This work addresses the challenge of aligning large-scale video diffusion models with human intent, a task hindered by biased reward models and suboptimal timestep sampling that cause mismatches between training and inference trajectories. The authors propose Diffusion-APO, a trajectory-aware preference alignment algorithm that achieves direct preference optimization without relying on scalar reward models. By jointly modeling the training noise distribution and the inference denoising path, Diffusion-APO enhances gradient effectiveness. The method introduces a modular RLHF framework integrating online ranking, semi-online anchoring, offline refinement, and distillation-aware drift correction, enabling flexible multi-stage alignment. Experiments demonstrate that Diffusion-APO significantly outperforms baselines in both visual quality and instruction following, while preserving generation fidelity under model acceleration, offering an end-to-end solution for scalable video diffusion alignment.

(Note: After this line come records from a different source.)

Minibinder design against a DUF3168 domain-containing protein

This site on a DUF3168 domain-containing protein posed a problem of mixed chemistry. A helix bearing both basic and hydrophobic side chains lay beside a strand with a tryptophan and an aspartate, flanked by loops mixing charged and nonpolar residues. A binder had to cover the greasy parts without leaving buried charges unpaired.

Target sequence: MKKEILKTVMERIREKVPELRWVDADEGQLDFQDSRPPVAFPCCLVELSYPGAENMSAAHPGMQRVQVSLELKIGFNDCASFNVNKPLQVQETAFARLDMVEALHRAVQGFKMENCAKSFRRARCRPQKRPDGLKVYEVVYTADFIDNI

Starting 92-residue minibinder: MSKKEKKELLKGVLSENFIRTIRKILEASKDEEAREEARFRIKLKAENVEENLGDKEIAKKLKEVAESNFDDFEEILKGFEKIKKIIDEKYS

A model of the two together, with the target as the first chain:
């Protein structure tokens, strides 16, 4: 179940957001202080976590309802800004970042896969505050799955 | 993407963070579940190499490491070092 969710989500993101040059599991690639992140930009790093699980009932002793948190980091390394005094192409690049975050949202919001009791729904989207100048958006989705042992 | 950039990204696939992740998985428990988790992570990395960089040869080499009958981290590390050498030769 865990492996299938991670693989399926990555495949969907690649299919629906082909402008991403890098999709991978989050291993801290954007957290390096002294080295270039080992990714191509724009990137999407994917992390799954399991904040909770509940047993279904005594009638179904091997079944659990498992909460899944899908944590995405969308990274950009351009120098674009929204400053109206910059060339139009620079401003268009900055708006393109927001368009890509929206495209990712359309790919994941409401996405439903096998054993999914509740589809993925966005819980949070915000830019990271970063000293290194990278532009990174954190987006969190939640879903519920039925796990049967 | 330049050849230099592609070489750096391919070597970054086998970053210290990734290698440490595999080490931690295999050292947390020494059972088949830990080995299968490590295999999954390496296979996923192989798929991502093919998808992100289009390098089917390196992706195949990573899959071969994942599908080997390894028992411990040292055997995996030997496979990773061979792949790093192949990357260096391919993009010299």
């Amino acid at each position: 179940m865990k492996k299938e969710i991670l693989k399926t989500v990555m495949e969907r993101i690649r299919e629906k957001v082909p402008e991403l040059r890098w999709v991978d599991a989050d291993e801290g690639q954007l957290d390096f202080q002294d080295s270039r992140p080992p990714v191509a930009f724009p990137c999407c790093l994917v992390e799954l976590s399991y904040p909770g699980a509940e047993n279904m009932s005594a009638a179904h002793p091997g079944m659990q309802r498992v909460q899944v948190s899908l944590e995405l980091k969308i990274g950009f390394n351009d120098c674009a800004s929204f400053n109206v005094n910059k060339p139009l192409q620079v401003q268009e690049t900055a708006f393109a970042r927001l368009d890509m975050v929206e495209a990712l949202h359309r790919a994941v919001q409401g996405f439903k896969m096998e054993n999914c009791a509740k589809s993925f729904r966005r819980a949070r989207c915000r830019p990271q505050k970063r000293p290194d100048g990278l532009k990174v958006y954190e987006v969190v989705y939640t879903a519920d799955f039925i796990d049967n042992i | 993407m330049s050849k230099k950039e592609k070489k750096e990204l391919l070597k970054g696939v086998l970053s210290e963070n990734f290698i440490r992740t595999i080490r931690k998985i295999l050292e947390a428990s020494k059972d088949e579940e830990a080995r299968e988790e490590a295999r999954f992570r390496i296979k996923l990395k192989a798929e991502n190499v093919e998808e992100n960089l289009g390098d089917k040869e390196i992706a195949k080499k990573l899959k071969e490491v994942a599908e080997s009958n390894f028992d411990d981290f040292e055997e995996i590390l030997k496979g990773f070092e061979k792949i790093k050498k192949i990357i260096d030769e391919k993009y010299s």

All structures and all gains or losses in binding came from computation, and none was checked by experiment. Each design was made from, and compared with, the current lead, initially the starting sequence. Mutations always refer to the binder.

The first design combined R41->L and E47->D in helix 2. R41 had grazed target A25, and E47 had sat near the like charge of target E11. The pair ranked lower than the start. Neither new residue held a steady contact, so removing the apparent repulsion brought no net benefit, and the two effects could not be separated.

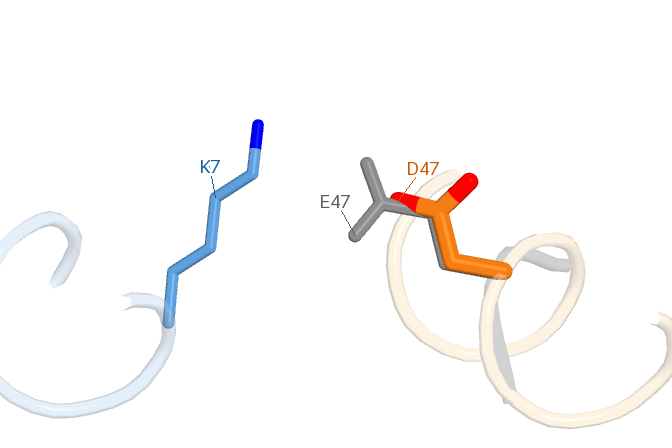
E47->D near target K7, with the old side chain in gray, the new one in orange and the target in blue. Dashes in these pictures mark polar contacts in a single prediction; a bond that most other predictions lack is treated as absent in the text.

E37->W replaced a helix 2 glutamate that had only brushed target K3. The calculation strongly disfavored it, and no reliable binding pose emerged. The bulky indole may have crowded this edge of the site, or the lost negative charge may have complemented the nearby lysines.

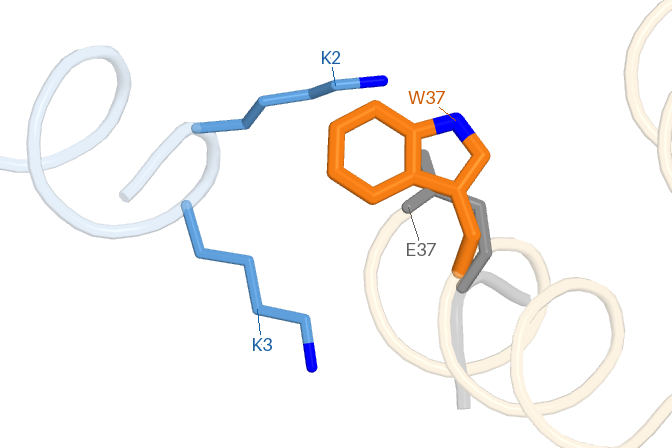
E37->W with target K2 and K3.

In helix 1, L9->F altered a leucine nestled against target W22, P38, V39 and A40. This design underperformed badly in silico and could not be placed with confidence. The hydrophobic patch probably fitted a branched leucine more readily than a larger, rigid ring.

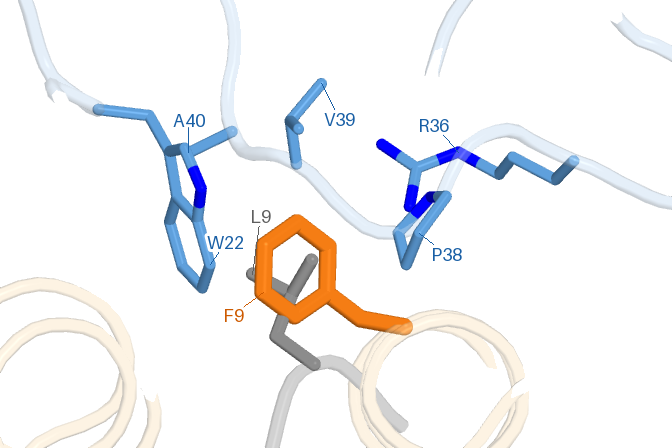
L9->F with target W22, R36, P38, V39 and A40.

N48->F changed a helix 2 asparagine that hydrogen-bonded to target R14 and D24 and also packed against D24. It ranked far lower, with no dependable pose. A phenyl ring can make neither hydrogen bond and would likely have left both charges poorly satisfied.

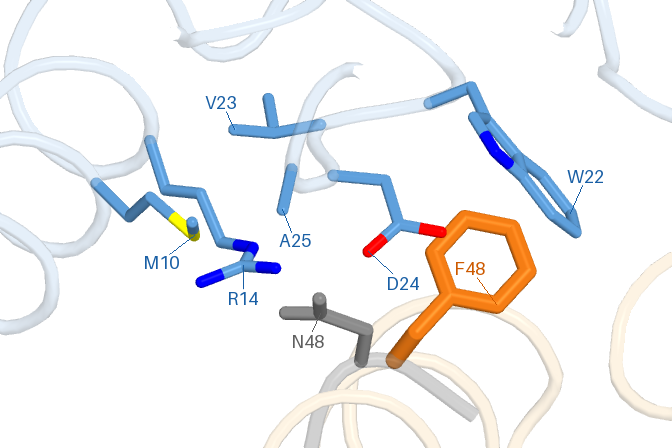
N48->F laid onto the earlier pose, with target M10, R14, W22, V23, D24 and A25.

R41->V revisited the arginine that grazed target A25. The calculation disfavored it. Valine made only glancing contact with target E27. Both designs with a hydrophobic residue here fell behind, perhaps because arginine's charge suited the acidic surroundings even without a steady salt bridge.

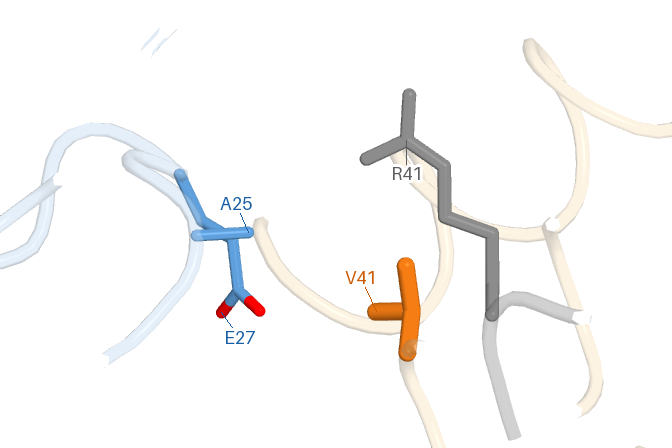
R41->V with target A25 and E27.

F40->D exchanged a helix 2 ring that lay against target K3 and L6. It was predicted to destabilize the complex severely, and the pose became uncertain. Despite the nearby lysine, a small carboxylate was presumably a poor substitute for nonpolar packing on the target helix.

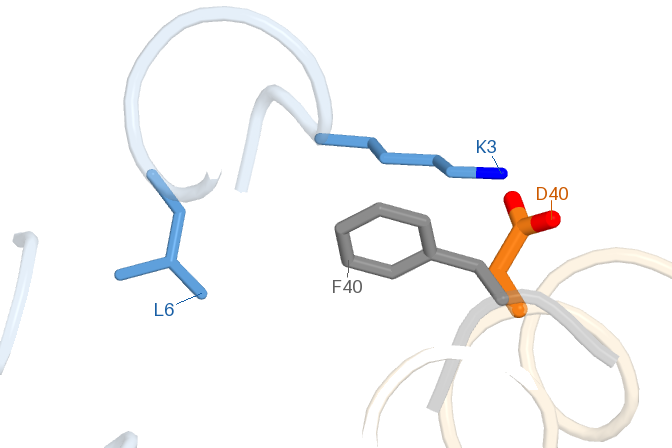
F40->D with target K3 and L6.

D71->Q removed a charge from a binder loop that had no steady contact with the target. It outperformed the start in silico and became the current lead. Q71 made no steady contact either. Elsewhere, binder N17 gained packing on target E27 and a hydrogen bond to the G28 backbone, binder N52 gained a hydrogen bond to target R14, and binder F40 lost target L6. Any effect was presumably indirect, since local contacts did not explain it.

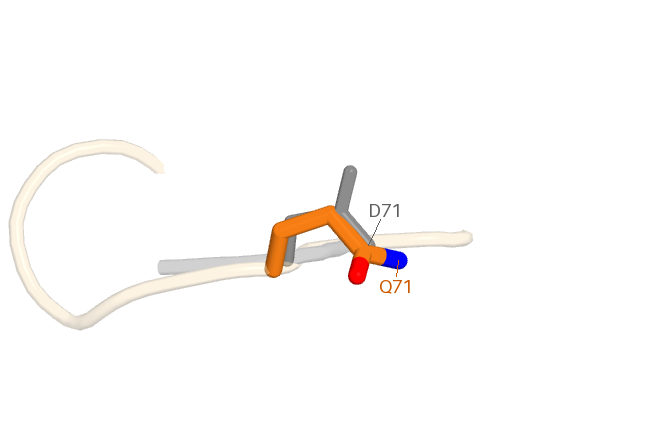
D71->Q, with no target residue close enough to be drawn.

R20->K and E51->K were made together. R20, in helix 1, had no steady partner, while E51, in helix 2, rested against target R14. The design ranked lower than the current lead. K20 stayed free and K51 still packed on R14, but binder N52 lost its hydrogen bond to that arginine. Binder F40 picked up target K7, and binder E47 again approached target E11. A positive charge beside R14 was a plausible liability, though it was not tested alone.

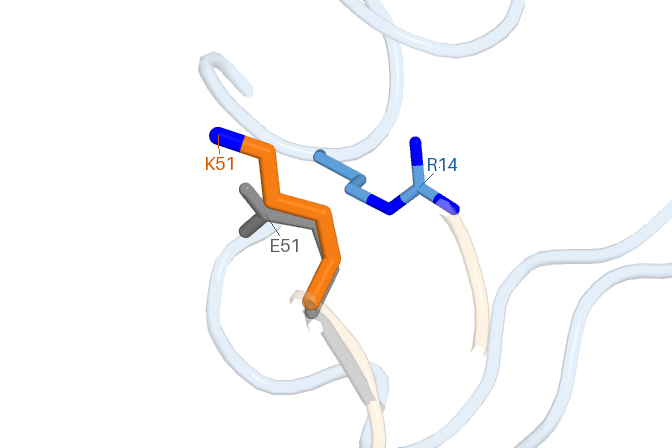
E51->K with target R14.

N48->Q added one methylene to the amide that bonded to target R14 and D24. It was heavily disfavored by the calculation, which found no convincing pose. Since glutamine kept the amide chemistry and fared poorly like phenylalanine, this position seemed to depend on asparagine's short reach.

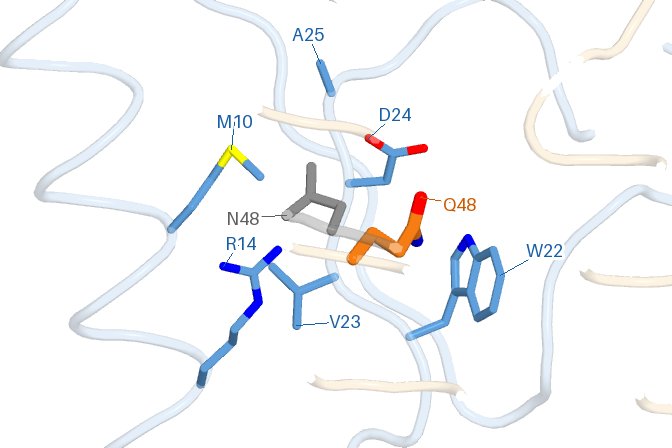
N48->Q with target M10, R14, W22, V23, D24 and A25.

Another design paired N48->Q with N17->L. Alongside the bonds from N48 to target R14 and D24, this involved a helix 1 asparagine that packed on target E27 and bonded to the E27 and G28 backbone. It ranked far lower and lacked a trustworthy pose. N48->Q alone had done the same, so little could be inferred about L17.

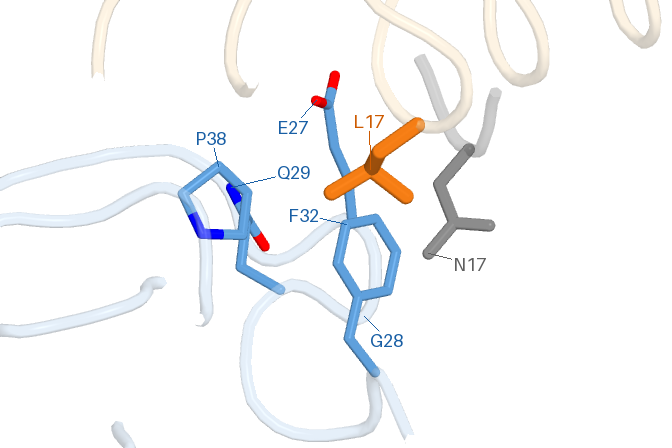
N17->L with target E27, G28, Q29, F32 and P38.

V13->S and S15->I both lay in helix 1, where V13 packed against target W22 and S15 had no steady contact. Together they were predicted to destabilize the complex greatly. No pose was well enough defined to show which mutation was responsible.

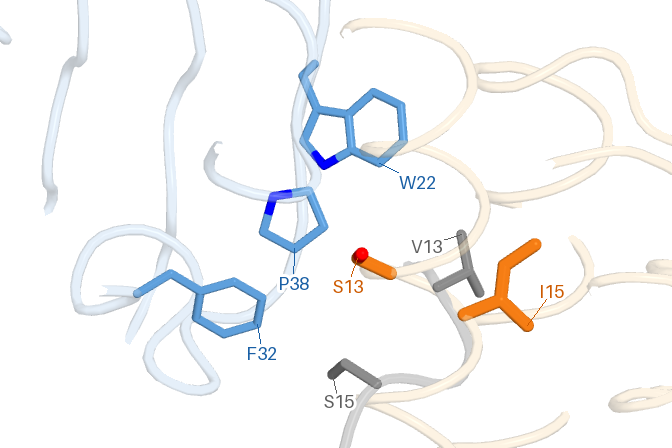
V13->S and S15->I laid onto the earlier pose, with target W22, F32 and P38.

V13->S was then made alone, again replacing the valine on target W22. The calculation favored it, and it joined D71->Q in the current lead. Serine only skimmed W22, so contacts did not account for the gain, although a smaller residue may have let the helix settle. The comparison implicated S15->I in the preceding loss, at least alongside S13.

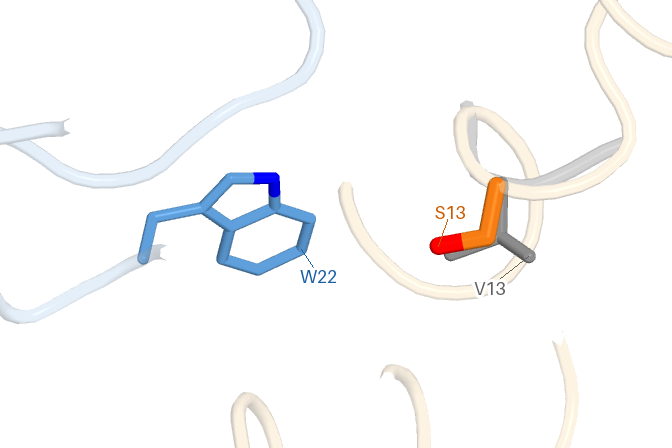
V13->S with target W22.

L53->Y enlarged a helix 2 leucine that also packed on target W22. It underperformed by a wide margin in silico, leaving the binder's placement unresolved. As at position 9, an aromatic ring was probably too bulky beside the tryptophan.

Efficiently aligning large-scale video diffusion models with human intent requires a scalable and trajectory-aware pathway that bridges the inherent discrepancy between training noise distributions and practical inference trajectories. While existing paradigms such as Direct Preference Optimization (DPO) and Group Relative Policy Optimization (GRPO) attempt to address this, they are often hindered by either reliance on bias-prone, complex reward models or suboptimal timestep sampling. In this paper, we propose Diffusion-APO (Aligned Preference Optimization), a trajectory-aware algorithm that resolves this misalignment by synchronizing training noise with inference-time denoising paths to maximize gradient signal efficacy. To translate this algorithmic innovation into a practical solution, we introduce a unified and modular RLHF framework that integrates online ranking, half-online anchoring, offline refinement, and distillation-aware drift correction. This framework enables flexible, multi-stage preference alignment across diverse data and computational constraints without relying on scalar-reward-based policy gradients. Through extensive experiments, we demonstrate that Diffusion-APO consistently outperforms standard baselines in visual quality and instruction following, while effectively preserving generative fidelity during model acceleration, providing a robust, end-to-end pathway for scalable video diffusion alignment.